Stored dataset items
==============================
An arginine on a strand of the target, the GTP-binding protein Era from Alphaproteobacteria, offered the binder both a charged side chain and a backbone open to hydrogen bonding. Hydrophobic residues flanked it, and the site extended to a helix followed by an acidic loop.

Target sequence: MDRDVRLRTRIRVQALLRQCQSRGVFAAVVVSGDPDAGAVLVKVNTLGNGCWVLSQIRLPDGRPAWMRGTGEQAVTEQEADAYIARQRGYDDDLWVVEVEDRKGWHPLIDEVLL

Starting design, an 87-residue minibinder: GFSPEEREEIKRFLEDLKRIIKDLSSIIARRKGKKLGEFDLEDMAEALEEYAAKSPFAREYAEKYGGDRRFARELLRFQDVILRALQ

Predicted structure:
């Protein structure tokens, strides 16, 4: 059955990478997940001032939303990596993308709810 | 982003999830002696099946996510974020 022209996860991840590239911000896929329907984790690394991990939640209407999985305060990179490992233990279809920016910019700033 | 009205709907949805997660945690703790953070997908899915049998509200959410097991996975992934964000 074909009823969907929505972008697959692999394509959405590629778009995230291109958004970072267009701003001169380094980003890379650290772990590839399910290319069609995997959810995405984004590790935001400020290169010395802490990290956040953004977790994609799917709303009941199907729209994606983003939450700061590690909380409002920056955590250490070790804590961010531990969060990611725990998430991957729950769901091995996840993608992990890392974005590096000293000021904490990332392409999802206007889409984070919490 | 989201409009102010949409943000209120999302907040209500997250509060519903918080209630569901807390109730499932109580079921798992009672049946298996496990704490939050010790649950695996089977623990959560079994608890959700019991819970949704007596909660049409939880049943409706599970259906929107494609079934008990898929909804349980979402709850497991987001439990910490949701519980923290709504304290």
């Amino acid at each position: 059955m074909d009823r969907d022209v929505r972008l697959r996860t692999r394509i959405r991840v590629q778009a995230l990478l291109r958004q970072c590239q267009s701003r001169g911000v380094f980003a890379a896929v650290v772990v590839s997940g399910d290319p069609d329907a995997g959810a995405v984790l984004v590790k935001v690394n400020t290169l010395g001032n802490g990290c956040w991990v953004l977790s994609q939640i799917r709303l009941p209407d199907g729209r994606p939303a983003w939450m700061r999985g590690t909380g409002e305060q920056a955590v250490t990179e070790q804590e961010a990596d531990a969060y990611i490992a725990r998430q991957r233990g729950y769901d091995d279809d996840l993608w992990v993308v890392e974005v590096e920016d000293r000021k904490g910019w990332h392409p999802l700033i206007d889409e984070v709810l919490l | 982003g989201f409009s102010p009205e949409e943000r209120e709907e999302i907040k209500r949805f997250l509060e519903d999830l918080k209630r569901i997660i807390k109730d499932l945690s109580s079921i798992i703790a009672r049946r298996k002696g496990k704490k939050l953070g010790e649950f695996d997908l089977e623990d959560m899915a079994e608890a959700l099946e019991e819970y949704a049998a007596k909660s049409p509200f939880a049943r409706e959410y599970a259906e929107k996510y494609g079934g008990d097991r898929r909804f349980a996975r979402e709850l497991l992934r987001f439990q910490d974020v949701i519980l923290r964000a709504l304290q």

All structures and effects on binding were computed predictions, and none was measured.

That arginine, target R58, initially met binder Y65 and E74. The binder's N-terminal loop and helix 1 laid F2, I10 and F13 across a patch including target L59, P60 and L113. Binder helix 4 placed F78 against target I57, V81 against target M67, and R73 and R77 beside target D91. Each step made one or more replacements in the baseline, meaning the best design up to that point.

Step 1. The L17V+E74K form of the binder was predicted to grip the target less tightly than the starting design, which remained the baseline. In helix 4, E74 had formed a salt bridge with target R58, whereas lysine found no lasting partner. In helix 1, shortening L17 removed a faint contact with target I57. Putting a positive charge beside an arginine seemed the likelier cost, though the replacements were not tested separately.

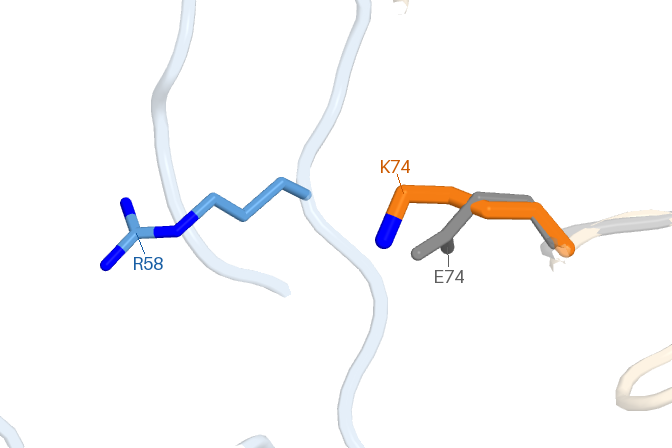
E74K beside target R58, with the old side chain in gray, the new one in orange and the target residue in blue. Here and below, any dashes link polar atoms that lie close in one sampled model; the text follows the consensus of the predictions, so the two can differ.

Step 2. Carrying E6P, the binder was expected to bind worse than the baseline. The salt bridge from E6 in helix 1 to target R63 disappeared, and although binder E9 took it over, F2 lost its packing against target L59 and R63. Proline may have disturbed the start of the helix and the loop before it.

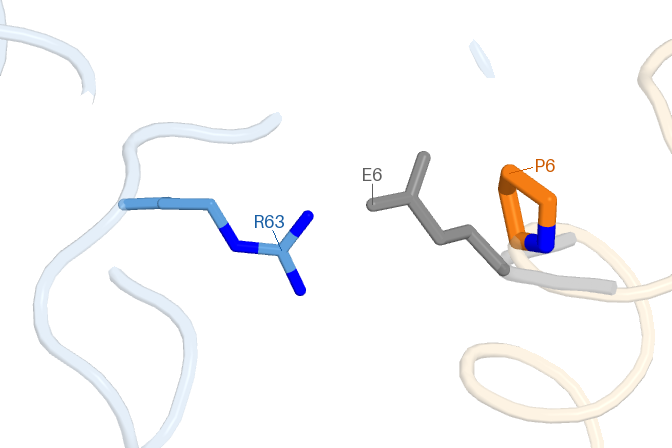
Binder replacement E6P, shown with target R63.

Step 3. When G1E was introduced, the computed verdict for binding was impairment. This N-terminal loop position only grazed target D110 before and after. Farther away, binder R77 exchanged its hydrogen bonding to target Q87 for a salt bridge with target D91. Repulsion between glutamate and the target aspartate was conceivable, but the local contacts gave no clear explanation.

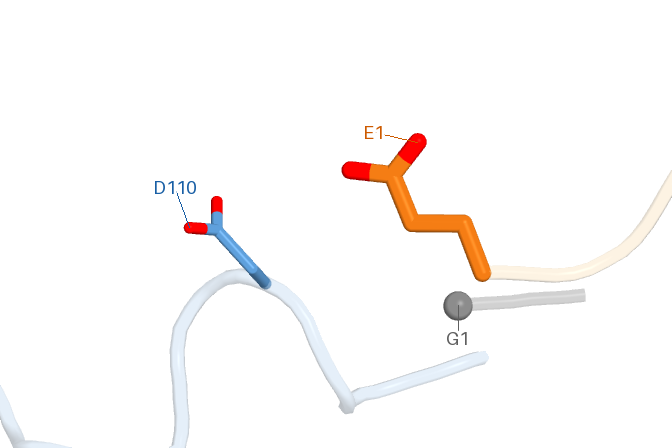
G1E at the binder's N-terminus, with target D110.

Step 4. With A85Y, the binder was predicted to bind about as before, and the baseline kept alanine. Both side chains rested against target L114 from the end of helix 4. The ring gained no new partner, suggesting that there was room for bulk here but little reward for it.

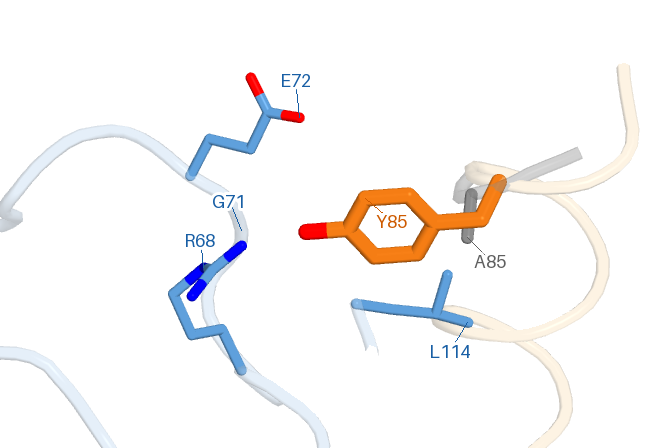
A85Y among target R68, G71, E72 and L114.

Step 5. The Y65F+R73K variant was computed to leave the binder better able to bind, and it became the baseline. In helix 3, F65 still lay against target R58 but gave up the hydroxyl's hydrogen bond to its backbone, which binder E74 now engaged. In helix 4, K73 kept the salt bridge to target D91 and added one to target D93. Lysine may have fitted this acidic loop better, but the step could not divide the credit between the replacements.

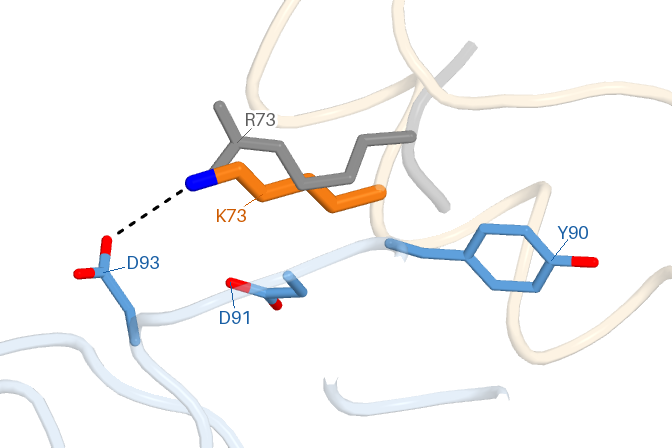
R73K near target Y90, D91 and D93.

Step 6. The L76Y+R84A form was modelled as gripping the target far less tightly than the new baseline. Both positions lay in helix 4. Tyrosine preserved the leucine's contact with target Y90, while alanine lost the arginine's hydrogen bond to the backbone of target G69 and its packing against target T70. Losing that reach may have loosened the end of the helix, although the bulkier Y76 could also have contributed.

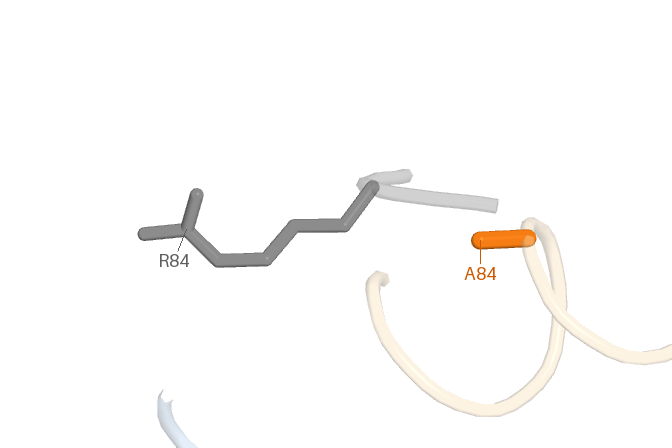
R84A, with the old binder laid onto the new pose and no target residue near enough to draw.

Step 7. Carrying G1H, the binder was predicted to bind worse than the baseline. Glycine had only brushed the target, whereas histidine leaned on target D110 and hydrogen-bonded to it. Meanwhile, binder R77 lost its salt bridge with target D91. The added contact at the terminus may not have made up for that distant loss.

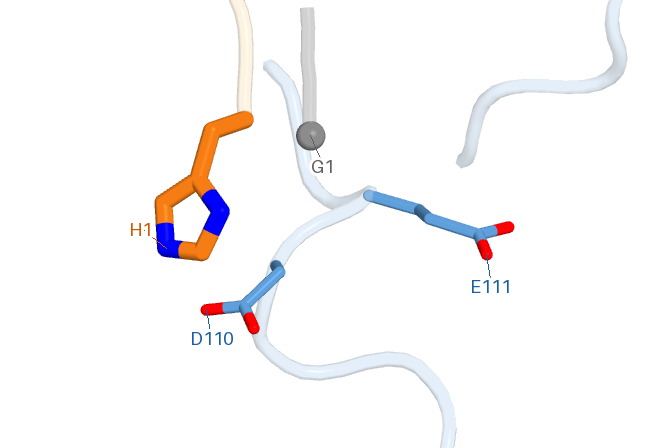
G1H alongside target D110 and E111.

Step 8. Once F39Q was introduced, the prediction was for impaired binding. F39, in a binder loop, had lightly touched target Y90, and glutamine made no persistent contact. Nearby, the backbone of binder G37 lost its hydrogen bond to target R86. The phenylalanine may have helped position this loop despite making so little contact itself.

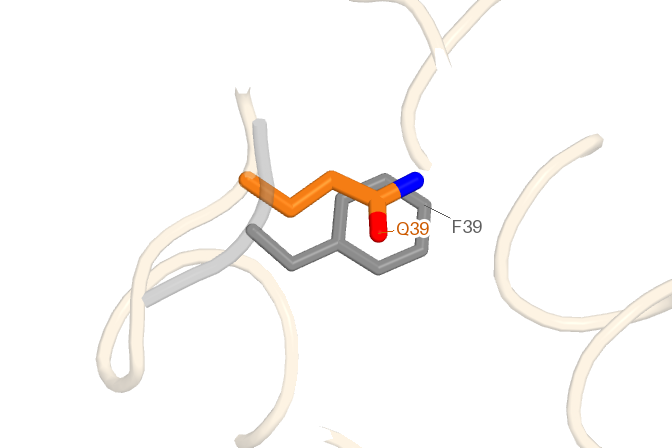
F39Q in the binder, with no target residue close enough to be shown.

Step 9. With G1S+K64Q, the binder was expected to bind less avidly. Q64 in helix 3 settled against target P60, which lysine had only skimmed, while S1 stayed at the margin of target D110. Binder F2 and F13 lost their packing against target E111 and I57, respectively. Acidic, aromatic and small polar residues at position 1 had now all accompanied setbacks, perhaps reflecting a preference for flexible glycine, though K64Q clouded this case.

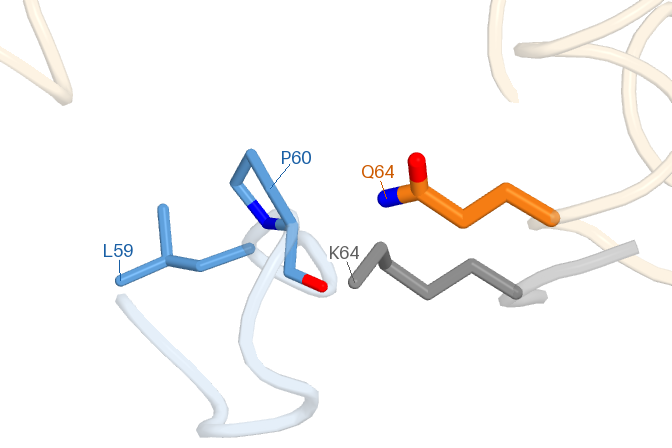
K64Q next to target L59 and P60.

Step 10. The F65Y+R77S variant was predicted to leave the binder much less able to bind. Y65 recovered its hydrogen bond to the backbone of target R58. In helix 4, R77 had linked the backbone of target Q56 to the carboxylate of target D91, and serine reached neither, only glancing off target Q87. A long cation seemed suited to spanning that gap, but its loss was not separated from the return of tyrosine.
==============================
[What is being asked]
Repeat the preceding records precisely, and leave every picture out of the copy.

[Final answer]
An arginine on a strand of the target, the GTP-binding protein Era from Alphaproteobacteria, offered the binder both a charged side chain and a backbone open to hydrogen bonding. Hydrophobic residues flanked it, and the site extended to a helix followed by an acidic loop.

Target sequence: MDRDVRLRTRIRVQALLRQCQSRGVFAAVVVSGDPDAGAVLVKVNTLGNGCWVLSQIRLPDGRPAWMRGTGEQAVTEQEADAYIARQRGYDDDLWVVEVEDRKGWHPLIDEVLL

Starting design, an 87-residue minibinder: GFSPEEREEIKRFLEDLKRIIKDLSSIIARRKGKKLGEFDLEDMAEALEEYAAKSPFAREYAEKYGGDRRFARELLRFQDVILRALQ

Predicted structure:
């Protein structure tokens, strides 16, 4: 059955990478997940001032939303990596993308709810 | 982003999830002696099946996510974020 022209996860991840590239911000896929329907984790690394991990939640209407999985305060990179490992233990279809920016910019700033 | 009205709907949805997660945690703790953070997908899915049998509200959410097991996975992934964000 074909009823969907929505972008697959692999394509959405590629778009995230291109958004970072267009701003001169380094980003890379650290772990590839399910290319069609995997959810995405984004590790935001400020290169010395802490990290956040953004977790994609799917709303009941199907729209994606983003939450700061590690909380409002920056955590250490070790804590961010531990969060990611725990998430991957729950769901091995996840993608992990890392974005590096000293000021904490990332392409999802206007889409984070919490 | 989201409009102010949409943000209120999302907040209500997250509060519903918080209630569901807390109730499932109580079921798992009672049946298996496990704490939050010790649950695996089977623990959560079994608890959700019991819970949704007596909660049409939880049943409706599970259906929107494609079934008990898929909804349980979402709850497991987001439990910490949701519980923290709504304290």
């Amino acid at each position: 059955m074909d009823r969907d022209v929505r972008l697959r996860t692999r394509i959405r991840v590629q778009a995230l990478l291109r958004q970072c590239q267009s701003r001169g911000v380094f980003a890379a896929v650290v772990v590839s997940g399910d290319p069609d329907a995997g959810a995405v984790l984004v590790k935001v690394n400020t290169l010395g001032n802490g990290c956040w991990v953004l977790s994609q939640i799917r709303l009941p209407d199907g729209r994606p939303a983003w939450m700061r999985g590690t909380g409002e305060q920056a955590v250490t990179e070790q804590e961010a990596d531990a969060y990611i490992a725990r998430q991957r233990g729950y769901d091995d279809d996840l993608w992990v993308v890392e974005v590096e920016d000293r000021k904490g910019w990332h392409p999802l700033i206007d889409e984070v709810l919490l | 982003g989201f409009s102010p009205e949409e943000r209120e709907e999302i907040k209500r949805f997250l509060e519903d999830l918080k209630r569901i997660i807390k109730d499932l945690s109580s079921i798992i703790a009672r049946r298996k002696g496990k704490k939050l953070g010790e649950f695996d997908l089977e623990d959560m899915a079994e608890a959700l099946e019991e819970y949704a049998a007596k909660s049409p509200f939880a049943r409706e959410y599970a259906e929107k996510y494609g079934g008990d097991r898929r909804f349980a996975r979402e709850l497991l992934r987001f439990q910490d974020v949701i519980l923290r964000a709504l304290q």

All structures and effects on binding were computed predictions, and none was measured.

That arginine, target R58, initially met binder Y65 and E74. The binder's N-terminal loop and helix 1 laid F2, I10 and F13 across a patch including target L59, P60 and L113. Binder helix 4 placed F78 against target I57, V81 against target M67, and R73 and R77 beside target D91. Each step made one or more replacements in the baseline, meaning the best design up to that point.

Step 1. The L17V+E74K form of the binder was predicted to grip the target less tightly than the starting design, which remained the baseline. In helix 4, E74 had formed a salt bridge with target R58, whereas lysine found no lasting partner. In helix 1, shortening L17 removed a faint contact with target I57. Putting a positive charge beside an arginine seemed the likelier cost, though the replacements were not tested separately.

E74K beside target R58, with the old side chain in gray, the new one in orange and the target residue in blue. Here and below, any dashes link polar atoms that lie close in one sampled model; the text follows the consensus of the predictions, so the two can differ.

Step 2. Carrying E6P, the binder was expected to bind worse than the baseline. The salt bridge from E6 in helix 1 to target R63 disappeared, and although binder E9 took it over, F2 lost its packing against target L59 and R63. Proline may have disturbed the start of the helix and the loop before it.

Binder replacement E6P, shown with target R63.

Step 3. When G1E was introduced, the computed verdict for binding was impairment. This N-terminal loop position only grazed target D110 before and after. Farther away, binder R77 exchanged its hydrogen bonding to target Q87 for a salt bridge with target D91. Repulsion between glutamate and the target aspartate was conceivable, but the local contacts gave no clear explanation.

G1E at the binder's N-terminus, with target D110.

Step 4. With A85Y, the binder was predicted to bind about as before, and the baseline kept alanine. Both side chains rested against target L114 from the end of helix 4. The ring gained no new partner, suggesting that there was room for bulk here but little reward for it.

A85Y among target R68, G71, E72 and L114.

Step 5. The Y65F+R73K variant was computed to leave the binder better able to bind, and it became the baseline. In helix 3, F65 still lay against target R58 but gave up the hydroxyl's hydrogen bond to its backbone, which binder E74 now engaged. In helix 4, K73 kept the salt bridge to target D91 and added one to target D93. Lysine may have fitted this acidic loop better, but the step could not divide the credit between the replacements.

R73K near target Y90, D91 and D93.

Step 6. The L76Y+R84A form was modelled as gripping the target far less tightly than the new baseline. Both positions lay in helix 4. Tyrosine preserved the leucine's contact with target Y90, while alanine lost the arginine's hydrogen bond to the backbone of target G69 and its packing against target T70. Losing that reach may have loosened the end of the helix, although the bulkier Y76 could also have contributed.

R84A, with the old binder laid onto the new pose and no target residue near enough to draw.

Step 7. Carrying G1H, the binder was predicted to bind worse than the baseline. Glycine had only brushed the target, whereas histidine leaned on target D110 and hydrogen-bonded to it. Meanwhile, binder R77 lost its salt bridge with target D91. The added contact at the terminus may not have made up for that distant loss.

G1H alongside target D110 and E111.

Step 8. Once F39Q was introduced, the prediction was for impaired binding. F39, in a binder loop, had lightly touched target Y90, and glutamine made no persistent contact. Nearby, the backbone of binder G37 lost its hydrogen bond to target R86. The phenylalanine may have helped position this loop despite making so little contact itself.

F39Q in the binder, with no target residue close enough to be shown.

Step 9. With G1S+K64Q, the binder was expected to bind less avidly. Q64 in helix 3 settled against target P60, which lysine had only skimmed, while S1 stayed at the margin of target D110. Binder F2 and F13 lost their packing against target E111 and I57, respectively. Acidic, aromatic and small polar residues at position 1 had now all accompanied setbacks, perhaps reflecting a preference for flexible glycine, though K64Q clouded this case.

K64Q next to target L59 and P60.

Step 10. The F65Y+R77S variant was predicted to leave the binder much less able to bind. Y65 recovered its hydrogen bond to the backbone of target R58. In helix 4, R77 had linked the backbone of target Q56 to the carboxylate of target D91, and serine reached neither, only glancing off target Q87. A long cation seemed suited to spanning that gap, but its loss was not separated from the return of tyrosine.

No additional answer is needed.